**Work to be completed**
Where a line in the material below has the string "isoleucine", please report it.

**Material provided**
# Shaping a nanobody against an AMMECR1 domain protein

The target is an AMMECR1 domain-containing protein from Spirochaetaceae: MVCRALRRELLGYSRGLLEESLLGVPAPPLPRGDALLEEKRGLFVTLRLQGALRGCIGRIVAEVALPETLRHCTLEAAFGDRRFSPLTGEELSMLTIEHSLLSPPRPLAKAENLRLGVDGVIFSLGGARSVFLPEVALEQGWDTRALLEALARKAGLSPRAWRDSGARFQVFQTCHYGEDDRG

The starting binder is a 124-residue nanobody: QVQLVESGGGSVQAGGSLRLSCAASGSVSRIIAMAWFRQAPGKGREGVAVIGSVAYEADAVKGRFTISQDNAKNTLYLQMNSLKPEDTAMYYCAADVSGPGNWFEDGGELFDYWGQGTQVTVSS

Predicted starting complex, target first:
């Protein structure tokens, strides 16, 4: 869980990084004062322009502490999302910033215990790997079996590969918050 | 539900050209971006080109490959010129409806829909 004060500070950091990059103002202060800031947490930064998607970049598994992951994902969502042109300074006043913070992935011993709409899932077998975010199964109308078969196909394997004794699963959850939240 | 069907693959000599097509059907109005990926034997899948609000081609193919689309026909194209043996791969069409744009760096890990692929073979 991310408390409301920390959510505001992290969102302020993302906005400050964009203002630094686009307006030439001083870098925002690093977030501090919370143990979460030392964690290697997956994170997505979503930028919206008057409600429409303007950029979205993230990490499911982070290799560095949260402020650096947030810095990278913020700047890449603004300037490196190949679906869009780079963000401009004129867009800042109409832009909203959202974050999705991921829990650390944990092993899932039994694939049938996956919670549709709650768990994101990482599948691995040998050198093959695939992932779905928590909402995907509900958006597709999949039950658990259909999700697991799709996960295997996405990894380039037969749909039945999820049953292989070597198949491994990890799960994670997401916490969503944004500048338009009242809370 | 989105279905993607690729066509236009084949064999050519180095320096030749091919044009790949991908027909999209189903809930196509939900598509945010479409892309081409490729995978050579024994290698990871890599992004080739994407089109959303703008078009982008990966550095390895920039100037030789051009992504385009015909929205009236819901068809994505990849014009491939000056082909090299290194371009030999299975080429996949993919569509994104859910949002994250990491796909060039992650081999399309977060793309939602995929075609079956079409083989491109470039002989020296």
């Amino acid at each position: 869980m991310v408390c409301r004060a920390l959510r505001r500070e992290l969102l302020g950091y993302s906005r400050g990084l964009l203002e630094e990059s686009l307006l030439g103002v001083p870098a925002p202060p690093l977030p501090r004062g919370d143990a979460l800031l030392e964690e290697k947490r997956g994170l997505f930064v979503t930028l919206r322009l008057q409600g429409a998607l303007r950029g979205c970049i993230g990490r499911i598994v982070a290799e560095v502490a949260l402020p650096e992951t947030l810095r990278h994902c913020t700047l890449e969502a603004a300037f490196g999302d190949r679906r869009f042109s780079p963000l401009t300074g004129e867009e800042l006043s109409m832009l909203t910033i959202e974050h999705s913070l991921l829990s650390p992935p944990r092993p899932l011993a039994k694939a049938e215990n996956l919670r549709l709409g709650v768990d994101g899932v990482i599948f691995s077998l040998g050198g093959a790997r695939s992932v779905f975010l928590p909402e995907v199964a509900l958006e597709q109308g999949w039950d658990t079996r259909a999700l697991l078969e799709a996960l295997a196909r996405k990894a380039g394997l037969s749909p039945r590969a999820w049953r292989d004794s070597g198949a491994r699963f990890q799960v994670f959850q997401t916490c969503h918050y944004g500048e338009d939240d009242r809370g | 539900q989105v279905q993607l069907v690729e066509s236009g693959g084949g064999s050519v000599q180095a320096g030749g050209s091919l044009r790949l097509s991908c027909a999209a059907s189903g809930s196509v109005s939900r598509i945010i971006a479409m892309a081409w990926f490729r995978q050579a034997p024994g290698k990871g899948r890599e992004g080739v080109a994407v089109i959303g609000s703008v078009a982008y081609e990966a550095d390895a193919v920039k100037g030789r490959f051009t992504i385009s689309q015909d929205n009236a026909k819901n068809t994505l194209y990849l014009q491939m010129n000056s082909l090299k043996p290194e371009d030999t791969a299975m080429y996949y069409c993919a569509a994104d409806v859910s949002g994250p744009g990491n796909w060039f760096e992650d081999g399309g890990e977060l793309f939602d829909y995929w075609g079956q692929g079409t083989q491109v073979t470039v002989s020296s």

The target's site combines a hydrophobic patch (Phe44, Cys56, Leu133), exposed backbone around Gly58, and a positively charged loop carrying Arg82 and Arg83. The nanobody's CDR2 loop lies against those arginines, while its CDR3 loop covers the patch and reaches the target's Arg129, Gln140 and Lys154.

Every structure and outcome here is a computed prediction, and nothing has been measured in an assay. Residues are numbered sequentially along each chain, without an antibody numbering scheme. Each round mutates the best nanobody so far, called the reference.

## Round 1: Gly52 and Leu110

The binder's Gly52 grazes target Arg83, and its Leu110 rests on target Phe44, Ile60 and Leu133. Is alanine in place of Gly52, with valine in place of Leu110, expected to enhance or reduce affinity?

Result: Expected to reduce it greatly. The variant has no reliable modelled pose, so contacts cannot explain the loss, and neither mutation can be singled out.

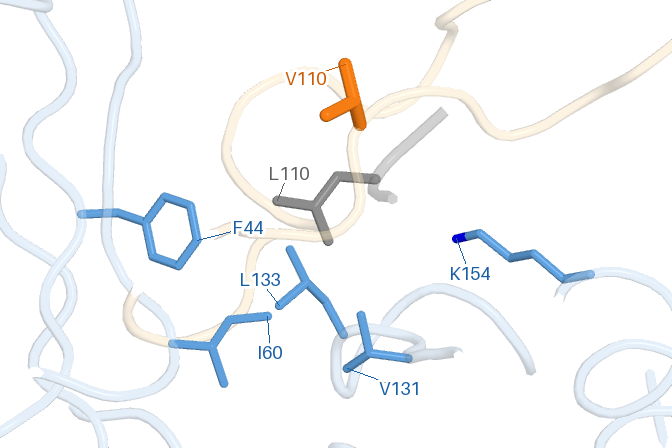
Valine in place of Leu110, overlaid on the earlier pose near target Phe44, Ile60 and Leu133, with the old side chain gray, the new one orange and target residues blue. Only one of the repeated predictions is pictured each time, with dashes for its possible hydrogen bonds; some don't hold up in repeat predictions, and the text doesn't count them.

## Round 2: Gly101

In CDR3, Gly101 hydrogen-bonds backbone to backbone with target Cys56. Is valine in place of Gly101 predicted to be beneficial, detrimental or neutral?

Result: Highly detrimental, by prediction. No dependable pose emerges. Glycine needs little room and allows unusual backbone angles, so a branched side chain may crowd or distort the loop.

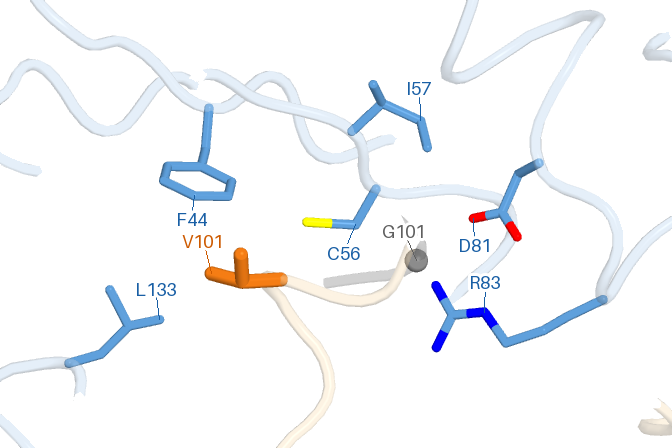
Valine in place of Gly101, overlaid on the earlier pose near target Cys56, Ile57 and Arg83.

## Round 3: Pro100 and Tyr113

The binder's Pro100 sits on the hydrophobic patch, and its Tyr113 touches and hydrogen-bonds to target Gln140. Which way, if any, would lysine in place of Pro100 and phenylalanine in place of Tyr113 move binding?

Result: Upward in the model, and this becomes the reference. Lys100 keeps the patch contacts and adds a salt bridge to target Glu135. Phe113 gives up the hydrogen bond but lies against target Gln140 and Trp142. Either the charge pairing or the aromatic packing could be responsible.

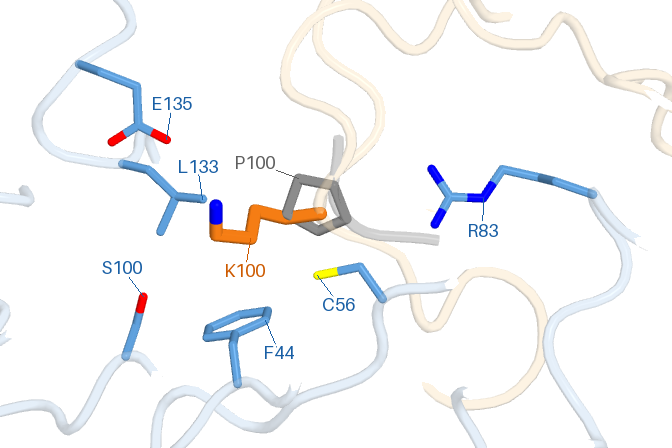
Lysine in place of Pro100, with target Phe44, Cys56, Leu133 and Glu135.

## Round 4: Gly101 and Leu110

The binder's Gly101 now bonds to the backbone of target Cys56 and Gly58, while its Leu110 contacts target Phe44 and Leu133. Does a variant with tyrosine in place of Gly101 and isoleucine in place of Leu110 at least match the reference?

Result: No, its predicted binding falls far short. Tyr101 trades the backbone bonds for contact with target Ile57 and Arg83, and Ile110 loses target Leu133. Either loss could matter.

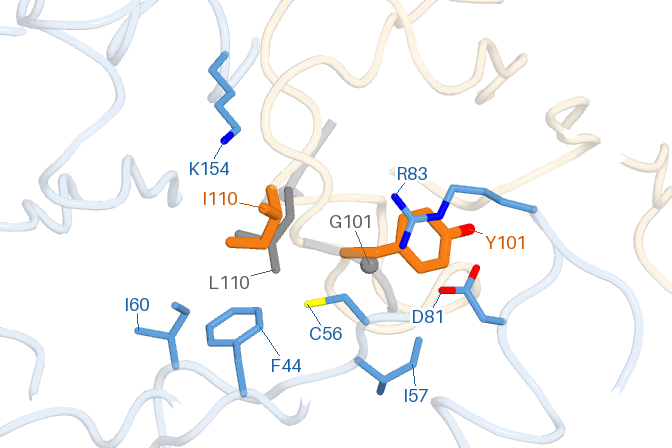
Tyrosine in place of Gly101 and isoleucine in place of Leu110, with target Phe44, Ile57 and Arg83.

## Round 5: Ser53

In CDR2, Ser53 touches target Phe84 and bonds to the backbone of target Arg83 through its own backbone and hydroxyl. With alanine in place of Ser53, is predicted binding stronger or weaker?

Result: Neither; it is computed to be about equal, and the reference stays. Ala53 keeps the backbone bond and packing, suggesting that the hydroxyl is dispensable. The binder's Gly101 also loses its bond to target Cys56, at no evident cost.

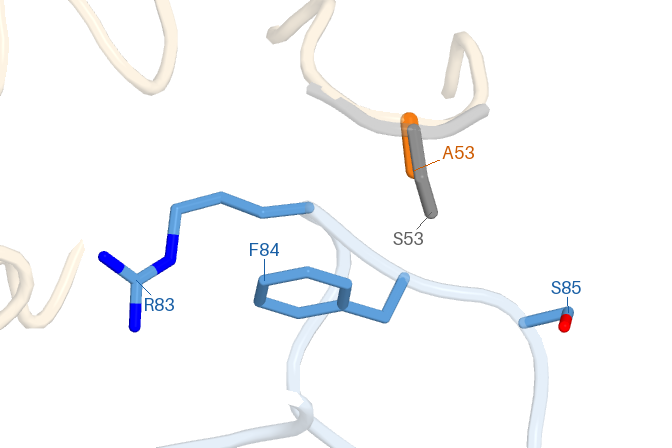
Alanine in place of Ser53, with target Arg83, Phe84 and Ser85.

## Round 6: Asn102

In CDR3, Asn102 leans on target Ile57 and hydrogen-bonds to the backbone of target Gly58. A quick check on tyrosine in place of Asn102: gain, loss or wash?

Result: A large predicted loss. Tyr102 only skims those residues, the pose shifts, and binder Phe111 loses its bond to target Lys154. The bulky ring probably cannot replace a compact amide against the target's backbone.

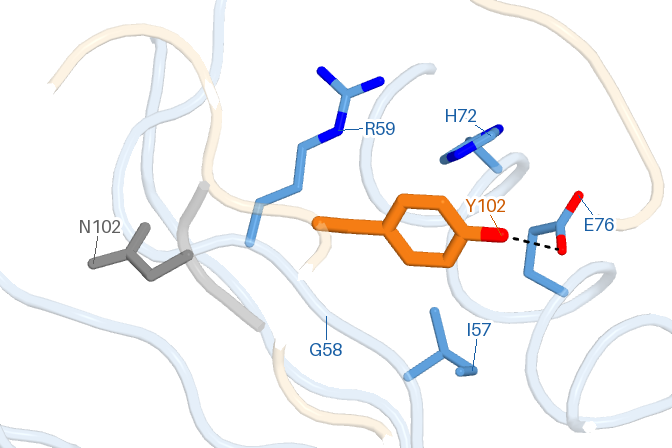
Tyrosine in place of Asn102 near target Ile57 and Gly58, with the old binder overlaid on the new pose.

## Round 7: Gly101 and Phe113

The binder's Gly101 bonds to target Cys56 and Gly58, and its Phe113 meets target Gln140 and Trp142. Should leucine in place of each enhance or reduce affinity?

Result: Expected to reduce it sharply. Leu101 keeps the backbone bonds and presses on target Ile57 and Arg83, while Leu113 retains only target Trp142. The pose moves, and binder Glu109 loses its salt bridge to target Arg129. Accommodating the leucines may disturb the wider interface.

**Problem solution**
The binder's Gly101 now bonds to the backbone of target Cys56 and Gly58, while its Leu110 contacts target Phe44 and Leu133. Does a variant with tyrosine in place of Gly101 and isoleucine in place of Leu110 at least match the reference?
Tyrosine in place of Gly101 and isoleucine in place of Leu110, with target Phe44, Ile57 and Arg83.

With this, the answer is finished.